**AVAILABLE DATA:**
===============

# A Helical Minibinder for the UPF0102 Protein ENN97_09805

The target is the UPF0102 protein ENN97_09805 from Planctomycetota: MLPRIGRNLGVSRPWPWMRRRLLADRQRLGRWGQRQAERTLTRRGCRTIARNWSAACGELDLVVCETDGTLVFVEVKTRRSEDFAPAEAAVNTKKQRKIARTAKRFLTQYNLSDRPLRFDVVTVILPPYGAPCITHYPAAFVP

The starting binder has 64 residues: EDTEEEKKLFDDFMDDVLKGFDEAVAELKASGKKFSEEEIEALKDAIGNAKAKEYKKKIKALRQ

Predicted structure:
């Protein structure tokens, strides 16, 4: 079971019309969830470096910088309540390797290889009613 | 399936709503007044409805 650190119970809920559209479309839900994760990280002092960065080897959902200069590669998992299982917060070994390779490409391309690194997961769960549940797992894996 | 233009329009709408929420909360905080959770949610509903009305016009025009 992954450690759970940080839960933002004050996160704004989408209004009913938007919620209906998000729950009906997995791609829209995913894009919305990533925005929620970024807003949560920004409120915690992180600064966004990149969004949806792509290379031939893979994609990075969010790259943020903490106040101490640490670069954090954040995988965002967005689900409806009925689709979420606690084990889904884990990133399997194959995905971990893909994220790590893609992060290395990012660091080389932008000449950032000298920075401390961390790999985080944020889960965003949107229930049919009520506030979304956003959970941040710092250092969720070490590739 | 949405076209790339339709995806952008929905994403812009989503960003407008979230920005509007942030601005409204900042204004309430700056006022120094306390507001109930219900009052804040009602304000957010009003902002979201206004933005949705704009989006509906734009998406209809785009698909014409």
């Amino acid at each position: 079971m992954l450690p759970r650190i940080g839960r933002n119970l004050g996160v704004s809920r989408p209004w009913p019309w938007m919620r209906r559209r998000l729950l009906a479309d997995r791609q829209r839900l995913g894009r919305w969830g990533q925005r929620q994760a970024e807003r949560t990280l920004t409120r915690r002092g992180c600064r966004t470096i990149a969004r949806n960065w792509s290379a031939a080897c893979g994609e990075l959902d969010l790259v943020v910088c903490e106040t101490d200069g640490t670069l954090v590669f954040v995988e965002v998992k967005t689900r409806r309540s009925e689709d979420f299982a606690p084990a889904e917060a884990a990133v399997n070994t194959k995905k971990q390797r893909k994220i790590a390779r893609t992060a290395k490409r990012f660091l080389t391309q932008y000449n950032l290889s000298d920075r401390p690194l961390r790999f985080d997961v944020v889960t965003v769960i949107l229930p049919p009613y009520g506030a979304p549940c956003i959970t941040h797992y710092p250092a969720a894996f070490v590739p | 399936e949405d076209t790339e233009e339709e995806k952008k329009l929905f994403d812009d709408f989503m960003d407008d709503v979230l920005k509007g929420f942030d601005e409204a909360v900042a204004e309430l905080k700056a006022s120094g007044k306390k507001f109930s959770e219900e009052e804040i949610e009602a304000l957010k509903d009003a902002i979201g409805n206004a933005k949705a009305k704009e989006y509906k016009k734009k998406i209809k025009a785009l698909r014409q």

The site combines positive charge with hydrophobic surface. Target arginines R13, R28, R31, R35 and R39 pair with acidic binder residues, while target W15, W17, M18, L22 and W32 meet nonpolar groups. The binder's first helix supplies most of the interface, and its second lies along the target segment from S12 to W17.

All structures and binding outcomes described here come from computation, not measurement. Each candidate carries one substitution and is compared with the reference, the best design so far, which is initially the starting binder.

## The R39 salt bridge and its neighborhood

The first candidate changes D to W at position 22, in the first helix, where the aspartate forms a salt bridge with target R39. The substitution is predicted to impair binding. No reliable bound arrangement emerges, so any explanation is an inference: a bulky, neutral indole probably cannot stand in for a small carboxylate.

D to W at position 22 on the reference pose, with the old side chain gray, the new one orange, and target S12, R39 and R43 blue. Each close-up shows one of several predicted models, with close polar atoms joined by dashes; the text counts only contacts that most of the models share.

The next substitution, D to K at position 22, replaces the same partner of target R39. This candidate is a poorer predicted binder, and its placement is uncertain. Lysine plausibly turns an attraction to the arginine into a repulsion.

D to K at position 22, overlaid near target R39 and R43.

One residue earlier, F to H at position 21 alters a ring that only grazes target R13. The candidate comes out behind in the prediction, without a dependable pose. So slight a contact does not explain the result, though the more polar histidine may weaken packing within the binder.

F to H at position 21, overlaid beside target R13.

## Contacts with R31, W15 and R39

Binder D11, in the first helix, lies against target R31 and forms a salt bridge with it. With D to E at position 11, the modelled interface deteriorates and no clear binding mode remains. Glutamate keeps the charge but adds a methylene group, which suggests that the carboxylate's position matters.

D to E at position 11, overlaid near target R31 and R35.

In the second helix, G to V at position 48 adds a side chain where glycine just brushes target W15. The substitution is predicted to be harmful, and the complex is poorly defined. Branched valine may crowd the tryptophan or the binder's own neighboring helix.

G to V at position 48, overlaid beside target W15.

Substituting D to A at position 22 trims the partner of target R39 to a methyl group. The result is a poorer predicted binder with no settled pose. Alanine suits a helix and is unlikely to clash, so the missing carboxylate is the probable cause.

===============

**ASSIGNED TASK:** What is needed is every line from the data above that includes the string "overlaid", copied out.

**ANSWER BELOW:**
D to K at position 22, overlaid near target R39 and R43.
F to H at position 21, overlaid beside target R13.
D to E at position 11, overlaid near target R31 and R35.
G to V at position 48, overlaid beside target W15.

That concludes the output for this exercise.